The digital transformation is changing the Bangladeshi economy. New technical and ‘soft’ skills’ are gaining in importance both in the labour market and as a means for fully participating in society. As a result, traditional roles, content and methods of education are being challenged –education today needs to prepare students for changing tasks and roles both in the labour market and as skilled and ICT knowledge based Bangladeshi citizens. Simultaneously, today’s adults need re-skilling and up-skilling opportunities to enable them to tackle tomorrow’s challenges. Rethinking education in the digital age should become a central matter for today’s policy-makers for two reasons. First, only education can form a skilled workforce that is prepared for future jobs and a changing labour market. Rethinking education in the digital age therefore constitutes a prerequisite for Bangladesh’s future global competitiveness. Second, only education can provide the preconditions for the social inclusion and equal participation of Bangladeshis in a digitalised democracy. Rethinking education in the digital age therefore matters for safeguarding Bangladeshi values such as equality, democracy and the rule of law.
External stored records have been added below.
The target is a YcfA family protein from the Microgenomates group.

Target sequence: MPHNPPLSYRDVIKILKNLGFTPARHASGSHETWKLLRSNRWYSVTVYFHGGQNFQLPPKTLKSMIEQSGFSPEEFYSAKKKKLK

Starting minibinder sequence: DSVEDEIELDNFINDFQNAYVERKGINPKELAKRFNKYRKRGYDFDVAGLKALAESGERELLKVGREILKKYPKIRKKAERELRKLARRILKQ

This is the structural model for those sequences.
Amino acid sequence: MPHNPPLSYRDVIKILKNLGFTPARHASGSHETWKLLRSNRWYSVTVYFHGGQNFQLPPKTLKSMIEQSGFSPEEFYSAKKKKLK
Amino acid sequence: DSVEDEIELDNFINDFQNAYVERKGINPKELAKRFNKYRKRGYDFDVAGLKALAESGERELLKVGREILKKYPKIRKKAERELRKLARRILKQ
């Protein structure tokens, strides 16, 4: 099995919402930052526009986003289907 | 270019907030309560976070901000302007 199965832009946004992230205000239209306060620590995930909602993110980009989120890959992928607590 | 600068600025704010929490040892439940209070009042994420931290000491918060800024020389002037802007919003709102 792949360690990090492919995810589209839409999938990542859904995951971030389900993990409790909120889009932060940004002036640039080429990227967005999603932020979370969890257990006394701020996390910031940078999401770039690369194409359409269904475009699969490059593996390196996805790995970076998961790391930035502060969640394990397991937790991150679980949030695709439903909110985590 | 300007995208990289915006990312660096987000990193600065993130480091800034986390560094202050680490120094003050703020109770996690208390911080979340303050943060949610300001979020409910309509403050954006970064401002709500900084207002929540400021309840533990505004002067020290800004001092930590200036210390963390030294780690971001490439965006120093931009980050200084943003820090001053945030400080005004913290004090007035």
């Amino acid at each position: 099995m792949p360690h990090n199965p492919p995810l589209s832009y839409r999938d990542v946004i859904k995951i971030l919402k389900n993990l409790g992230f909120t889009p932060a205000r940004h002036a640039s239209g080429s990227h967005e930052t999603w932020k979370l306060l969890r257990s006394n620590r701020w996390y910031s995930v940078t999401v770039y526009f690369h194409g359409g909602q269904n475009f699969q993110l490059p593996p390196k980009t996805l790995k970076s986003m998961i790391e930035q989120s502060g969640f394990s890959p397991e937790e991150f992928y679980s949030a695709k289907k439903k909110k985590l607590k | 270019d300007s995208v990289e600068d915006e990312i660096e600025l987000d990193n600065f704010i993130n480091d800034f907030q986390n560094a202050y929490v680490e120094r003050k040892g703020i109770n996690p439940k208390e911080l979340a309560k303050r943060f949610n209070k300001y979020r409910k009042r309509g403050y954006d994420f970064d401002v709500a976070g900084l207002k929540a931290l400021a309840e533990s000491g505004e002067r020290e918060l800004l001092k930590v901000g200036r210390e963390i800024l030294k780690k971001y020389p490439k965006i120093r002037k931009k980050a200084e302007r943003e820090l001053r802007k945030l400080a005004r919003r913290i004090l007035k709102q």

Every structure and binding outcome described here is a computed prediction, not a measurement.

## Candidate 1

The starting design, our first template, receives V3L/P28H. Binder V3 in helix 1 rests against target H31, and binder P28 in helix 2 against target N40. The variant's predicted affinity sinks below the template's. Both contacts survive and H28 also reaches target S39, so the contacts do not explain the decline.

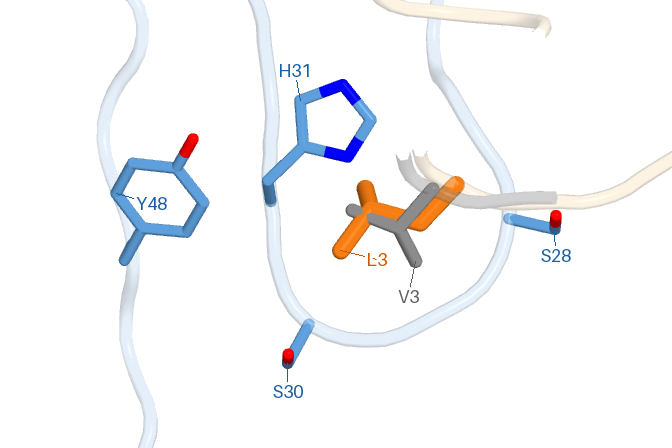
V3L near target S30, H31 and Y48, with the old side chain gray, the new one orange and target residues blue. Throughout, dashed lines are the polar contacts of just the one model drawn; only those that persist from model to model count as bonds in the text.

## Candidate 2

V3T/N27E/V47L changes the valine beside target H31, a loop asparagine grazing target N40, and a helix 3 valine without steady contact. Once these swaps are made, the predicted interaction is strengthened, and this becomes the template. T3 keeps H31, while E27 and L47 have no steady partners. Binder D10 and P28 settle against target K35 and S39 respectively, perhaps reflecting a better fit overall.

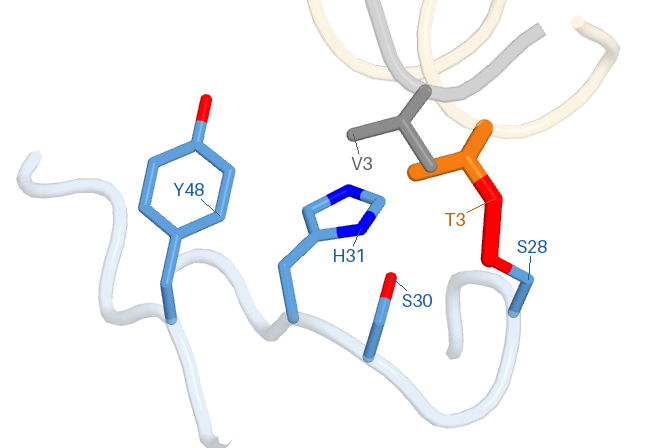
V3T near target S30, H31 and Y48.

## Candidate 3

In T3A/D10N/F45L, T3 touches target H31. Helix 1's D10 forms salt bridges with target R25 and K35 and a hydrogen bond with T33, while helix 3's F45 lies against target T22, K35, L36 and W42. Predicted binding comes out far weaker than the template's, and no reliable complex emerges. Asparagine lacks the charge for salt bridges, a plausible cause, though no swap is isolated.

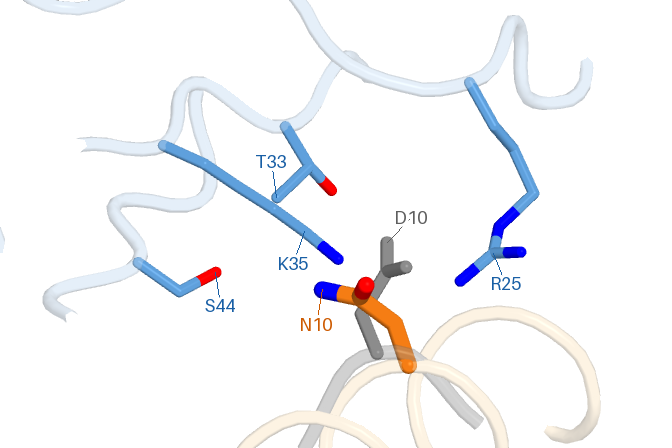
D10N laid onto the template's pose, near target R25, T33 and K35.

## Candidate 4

The traditional classroom provides limited space for learning, where students can only interact with their course-mates and the lecturer who teaches them. This space can only be expanded if the students themselves take the initiative to interact with people outside the learning boundary. However, “digital classroom” naturally provides the extra space for all learners to interact within individuals outside the classroom via chat room, e-mail, online conferencing or Webinar, video conferencing, and other computer mediated communication methods. This promotes diversity in knowledge gain, and inevitably will deepen the students’ understanding on the subject-matter. It also helps the students to manage information appropriately and thus making 21st century learning more effective.
Technology in the 21st century is not an option, but is a vital part of students’ lives. In the efforts to keep up with and take advantage of technological advancement, many educational institutions integrate technology into their curriculum. However, one sometimes comes across teaching practices that are technology-driven on one end of the extreme while on the other are teaching practices embodied by teachers’ resistance to use technology. While we can expect many aspects of life to eventually return to what it was before the COVID-19 outbreak, digital classrooms may be one of the things that will go from being the new normal to just the normal. It’s never too late to adjust to life in the technological era.